Dimitra Fimi

Dr. Dimitra Fimi (born 2 June 1978) is an academic and writer and since 2018 the Lecturer in Fantasy and Children's Literature at the University of Glasgow.[1][2] She is an authority on the writings of J. R. R. Tolkien and children's fantasy literature.[3]

From Salamis Island in the Attica Region of Greece, the daughter of teachers Pavlos Fimis and Theodora Papaliveriou-Fimi, she attended the 1st General Lyceum of Salamis from where she graduated in 1996. Fimi gained her BA degree at the University of Athens in 2000 before completing her MA in Early Celtic Studies (2002) and PhD in English Literature (2005) at Cardiff University.[4] From 2009 to 2018 she was among the staff of Cardiff Metropolitan University as a lecturer in English after having previously lectured for Cardiff University and the Open University.[1][5] Since September 2018 she has been the Lecturer in Fantasy and Children's Literature at the University of Glasgow, the first time the term “fantasy” has ever been used in an academic post title in the UK.[2]

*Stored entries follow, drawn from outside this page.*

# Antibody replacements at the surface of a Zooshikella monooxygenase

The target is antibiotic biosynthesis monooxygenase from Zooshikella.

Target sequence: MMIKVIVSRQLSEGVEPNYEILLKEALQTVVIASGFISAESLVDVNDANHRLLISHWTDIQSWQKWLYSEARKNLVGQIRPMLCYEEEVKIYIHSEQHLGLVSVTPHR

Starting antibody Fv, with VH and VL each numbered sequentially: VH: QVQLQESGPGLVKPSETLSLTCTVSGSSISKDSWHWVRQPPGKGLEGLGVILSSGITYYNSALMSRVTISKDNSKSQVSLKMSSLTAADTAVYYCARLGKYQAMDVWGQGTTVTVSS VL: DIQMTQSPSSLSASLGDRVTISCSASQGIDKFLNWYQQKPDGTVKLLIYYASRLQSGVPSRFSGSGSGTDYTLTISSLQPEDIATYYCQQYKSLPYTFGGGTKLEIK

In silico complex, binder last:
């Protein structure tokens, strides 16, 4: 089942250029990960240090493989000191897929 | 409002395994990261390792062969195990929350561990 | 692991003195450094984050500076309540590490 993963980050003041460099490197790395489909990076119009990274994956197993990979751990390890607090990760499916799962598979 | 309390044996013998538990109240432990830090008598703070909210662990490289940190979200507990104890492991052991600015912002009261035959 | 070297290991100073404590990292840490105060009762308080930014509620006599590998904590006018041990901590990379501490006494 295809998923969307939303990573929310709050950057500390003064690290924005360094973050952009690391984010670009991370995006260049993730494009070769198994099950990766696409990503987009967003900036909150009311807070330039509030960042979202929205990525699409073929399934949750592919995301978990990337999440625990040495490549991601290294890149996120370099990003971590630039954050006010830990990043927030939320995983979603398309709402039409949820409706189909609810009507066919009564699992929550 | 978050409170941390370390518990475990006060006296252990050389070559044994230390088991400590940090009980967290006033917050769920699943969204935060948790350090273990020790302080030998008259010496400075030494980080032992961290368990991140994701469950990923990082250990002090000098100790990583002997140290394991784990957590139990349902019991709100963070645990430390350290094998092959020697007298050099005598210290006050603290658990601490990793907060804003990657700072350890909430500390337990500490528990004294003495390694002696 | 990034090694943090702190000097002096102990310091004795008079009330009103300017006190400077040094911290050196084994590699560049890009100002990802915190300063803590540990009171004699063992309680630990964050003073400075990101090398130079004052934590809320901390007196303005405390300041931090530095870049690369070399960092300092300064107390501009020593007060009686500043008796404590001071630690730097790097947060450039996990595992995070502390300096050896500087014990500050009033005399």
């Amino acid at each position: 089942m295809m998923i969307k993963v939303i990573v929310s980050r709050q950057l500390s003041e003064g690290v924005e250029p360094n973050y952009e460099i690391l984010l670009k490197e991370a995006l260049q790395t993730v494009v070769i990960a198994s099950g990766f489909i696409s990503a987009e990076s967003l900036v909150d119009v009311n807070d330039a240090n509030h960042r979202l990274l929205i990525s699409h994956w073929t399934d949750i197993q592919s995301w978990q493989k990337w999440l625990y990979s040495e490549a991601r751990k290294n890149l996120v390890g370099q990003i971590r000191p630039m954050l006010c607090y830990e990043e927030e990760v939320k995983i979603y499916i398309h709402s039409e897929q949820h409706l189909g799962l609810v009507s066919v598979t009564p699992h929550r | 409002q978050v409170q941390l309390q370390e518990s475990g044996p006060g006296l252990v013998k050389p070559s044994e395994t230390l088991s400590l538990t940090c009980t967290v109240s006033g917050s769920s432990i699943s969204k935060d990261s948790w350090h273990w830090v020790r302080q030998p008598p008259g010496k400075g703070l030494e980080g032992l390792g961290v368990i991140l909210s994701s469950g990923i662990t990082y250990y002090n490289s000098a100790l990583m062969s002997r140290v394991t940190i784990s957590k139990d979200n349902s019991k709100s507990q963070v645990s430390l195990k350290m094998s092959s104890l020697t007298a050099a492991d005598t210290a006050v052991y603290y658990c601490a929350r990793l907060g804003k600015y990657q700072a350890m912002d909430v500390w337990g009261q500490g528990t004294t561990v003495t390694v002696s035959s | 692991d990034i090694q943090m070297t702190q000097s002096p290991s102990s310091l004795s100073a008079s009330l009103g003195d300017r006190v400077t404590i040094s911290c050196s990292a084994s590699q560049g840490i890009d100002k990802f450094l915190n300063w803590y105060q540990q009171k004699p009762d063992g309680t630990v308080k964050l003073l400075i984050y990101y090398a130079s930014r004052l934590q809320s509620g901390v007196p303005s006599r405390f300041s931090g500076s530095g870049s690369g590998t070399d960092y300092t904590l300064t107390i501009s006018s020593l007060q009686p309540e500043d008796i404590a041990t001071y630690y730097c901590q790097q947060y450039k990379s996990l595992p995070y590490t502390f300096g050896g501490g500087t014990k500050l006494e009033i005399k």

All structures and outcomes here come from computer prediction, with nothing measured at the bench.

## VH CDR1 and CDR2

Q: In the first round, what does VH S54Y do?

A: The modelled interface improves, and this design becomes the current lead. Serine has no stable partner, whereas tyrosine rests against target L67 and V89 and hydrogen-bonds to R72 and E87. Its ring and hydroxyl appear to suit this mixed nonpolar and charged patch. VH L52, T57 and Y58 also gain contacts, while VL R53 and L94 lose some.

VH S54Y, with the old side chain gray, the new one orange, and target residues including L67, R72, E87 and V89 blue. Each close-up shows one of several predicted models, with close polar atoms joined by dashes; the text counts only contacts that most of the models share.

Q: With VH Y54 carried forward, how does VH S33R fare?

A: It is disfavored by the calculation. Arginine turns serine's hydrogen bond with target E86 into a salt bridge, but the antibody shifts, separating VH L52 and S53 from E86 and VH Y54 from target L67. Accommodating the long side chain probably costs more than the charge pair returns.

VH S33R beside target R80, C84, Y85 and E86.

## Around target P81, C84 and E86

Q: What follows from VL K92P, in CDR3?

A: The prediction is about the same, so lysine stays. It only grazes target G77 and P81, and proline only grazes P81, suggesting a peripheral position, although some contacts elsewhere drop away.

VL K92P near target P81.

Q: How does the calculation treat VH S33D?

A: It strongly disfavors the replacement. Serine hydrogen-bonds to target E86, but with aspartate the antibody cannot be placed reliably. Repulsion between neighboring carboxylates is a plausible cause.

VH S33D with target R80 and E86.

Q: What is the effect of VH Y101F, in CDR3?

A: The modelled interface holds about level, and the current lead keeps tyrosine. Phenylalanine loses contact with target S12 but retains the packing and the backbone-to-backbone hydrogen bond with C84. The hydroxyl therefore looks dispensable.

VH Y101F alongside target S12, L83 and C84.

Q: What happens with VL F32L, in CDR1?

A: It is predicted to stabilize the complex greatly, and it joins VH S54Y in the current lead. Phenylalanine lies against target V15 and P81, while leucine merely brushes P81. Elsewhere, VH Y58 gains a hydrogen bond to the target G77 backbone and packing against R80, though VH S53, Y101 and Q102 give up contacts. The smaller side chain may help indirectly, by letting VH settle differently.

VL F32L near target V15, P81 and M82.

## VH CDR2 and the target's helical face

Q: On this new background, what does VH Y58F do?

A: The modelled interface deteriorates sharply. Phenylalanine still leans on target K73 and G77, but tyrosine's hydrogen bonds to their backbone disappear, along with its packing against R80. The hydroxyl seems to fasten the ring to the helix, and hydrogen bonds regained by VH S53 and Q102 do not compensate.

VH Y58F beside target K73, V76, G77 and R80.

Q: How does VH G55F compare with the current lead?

Her doctoral thesis was published as the monograph Tolkien, Race and Cultural History (Palgrave Macmillan, 2008) and won the Mythopoeic Scholarship Award for Inklings Studies in 2010 in addition to being shortlisted for the Katharine Briggs Folklore Award. With Andrew Higgins she is co-editor of A Secret Vice: Tolkien on Invented Languages (HarperCollins, 2016) which won the Tolkien Society Award for Best Book in 2017. Her other works include Celtic Myth in Contemporary Children’s Fantasy (Palgrave Macmillan, 2017) which was the runner-up for Katharine Briggs Folklore Award.[6] Fimi lectures on fantasy, children's literature, and medievalism.[3] She was one of the judges of the Wales Book of the Year Award 2017 and was also selected for the Welsh Crucible in 2017.[4] Fimi is a Visiting Lecturer in English Literature at Signum University, an online learning facility.[5]

Fimi's other recent work includes chapters in A Companion to J.R.R. Tolkien (Blackwell, 2014), and Revisiting Imaginary Worlds: A Subcreation Studies Anthology (Routledge, 2016). She has contributed articles for the Times Literary Supplement (TLS) and The Conversation among many others and appears regularly on BBC Radio Wales.[7]